Fig. 3CNV gene dosage sensitivity predicts spatial coupling of gene expression brain anatomy.
a Top dosage-sensitive (DS) genes in brain tissue and blood-derived lymphoblastoid cell lines (LCLs) from CNV carriers (brain: +21. LCLs: +21,+X, −X, see “Methods”). b Raincloud plots showing the different distributions of ranks for DS and non-DS (nDS) genes (N genes per DS/nDS set provided in Supplementary Dataset 5). Boxplots show the median, interquartile range (IQR), and whiskers (1.5× IQR). Neighboring barplots show decile-specific differences in proportions of DS vs. nDS genes. The statistically significant (*, PRAND < 0.05) median rank differences between DS and nDS gene sets are driven by a subset of DS genes (DSSS), which are significantly enriched at extreme ranks. c DSSS gene names highlighted from the DS gene set. d Spatial correlations between DSSS−nDS differential gene expression and both regional PLS scores and regional MS change for each CNV. Colors represent high (blue) and low (red) rank. All permuted P values were not further corrected for multiple comparisons, and were determined based on one-sided tests of gene set enrichment (median rank; see “Methods”).
Fig. 4Altered gene expression predicts regional anatomical change across patients.

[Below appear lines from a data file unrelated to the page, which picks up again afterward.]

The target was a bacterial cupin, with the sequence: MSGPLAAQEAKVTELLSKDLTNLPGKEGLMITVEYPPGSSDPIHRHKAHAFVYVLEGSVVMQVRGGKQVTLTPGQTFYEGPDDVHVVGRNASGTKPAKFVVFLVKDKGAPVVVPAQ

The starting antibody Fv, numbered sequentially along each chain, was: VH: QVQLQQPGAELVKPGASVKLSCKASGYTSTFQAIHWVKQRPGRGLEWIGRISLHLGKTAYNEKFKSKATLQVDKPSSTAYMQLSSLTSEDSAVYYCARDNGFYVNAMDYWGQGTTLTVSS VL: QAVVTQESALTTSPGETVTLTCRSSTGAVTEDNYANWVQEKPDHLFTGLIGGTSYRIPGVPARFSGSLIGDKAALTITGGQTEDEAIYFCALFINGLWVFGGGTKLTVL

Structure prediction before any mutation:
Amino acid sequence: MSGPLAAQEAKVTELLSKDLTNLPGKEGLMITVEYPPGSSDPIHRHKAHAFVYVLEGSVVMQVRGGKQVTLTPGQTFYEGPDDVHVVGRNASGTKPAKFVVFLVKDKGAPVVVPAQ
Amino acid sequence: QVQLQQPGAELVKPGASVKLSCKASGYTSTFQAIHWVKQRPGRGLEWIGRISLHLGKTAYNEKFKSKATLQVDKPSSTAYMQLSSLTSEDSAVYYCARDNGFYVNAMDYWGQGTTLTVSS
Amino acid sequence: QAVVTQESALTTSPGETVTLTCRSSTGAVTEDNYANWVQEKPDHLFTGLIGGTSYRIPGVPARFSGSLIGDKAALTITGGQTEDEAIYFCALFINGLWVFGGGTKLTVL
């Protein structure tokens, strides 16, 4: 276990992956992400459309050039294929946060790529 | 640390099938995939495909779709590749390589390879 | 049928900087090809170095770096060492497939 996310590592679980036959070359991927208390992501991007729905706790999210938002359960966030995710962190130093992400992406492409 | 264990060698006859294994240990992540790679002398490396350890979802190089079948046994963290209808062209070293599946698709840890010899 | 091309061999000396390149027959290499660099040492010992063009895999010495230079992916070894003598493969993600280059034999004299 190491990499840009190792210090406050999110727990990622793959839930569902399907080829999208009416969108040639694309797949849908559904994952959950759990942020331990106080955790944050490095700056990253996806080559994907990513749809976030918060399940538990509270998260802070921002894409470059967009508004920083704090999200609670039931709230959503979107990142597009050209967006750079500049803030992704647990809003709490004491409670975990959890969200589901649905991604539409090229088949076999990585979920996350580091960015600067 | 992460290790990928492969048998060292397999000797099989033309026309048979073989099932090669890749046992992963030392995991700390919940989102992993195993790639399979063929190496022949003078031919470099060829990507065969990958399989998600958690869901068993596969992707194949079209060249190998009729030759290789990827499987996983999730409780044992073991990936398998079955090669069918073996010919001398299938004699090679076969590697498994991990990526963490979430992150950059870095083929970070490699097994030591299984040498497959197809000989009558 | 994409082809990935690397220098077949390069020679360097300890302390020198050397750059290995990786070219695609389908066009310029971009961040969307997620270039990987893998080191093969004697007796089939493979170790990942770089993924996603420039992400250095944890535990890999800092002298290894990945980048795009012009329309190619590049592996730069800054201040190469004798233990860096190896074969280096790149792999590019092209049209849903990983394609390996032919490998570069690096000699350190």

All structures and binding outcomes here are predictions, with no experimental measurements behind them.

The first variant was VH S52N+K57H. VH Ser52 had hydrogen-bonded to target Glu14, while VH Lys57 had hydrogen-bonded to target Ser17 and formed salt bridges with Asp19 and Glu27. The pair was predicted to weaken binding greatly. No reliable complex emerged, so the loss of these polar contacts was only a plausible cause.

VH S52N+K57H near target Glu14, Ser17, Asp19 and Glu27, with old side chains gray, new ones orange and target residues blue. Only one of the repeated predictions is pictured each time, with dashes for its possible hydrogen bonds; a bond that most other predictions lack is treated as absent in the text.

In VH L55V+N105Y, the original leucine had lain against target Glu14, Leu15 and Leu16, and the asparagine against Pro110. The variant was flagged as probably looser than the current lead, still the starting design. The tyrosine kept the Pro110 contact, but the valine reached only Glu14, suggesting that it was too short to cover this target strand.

a Schematic outlining the analytic approach to interrelating cortical MS changes from MRI and DS gene expression from LCLs in +X patients. b (left) Regional loadings for principal component of shared variance between MS change in brain and DS gene expression in LCLs. (middle) Regional MS change in +X patients compared to controls (from Fig. 1a). Spatial similarity between these maps indicates that +X patients with greater dysregulation of DS genes in blood show a more pronounced manifestation of the +X MS change map. (right) This spatial similarity is quantitatively strong (r = 0.59) and statistically significant (PSPIN < 0.0001).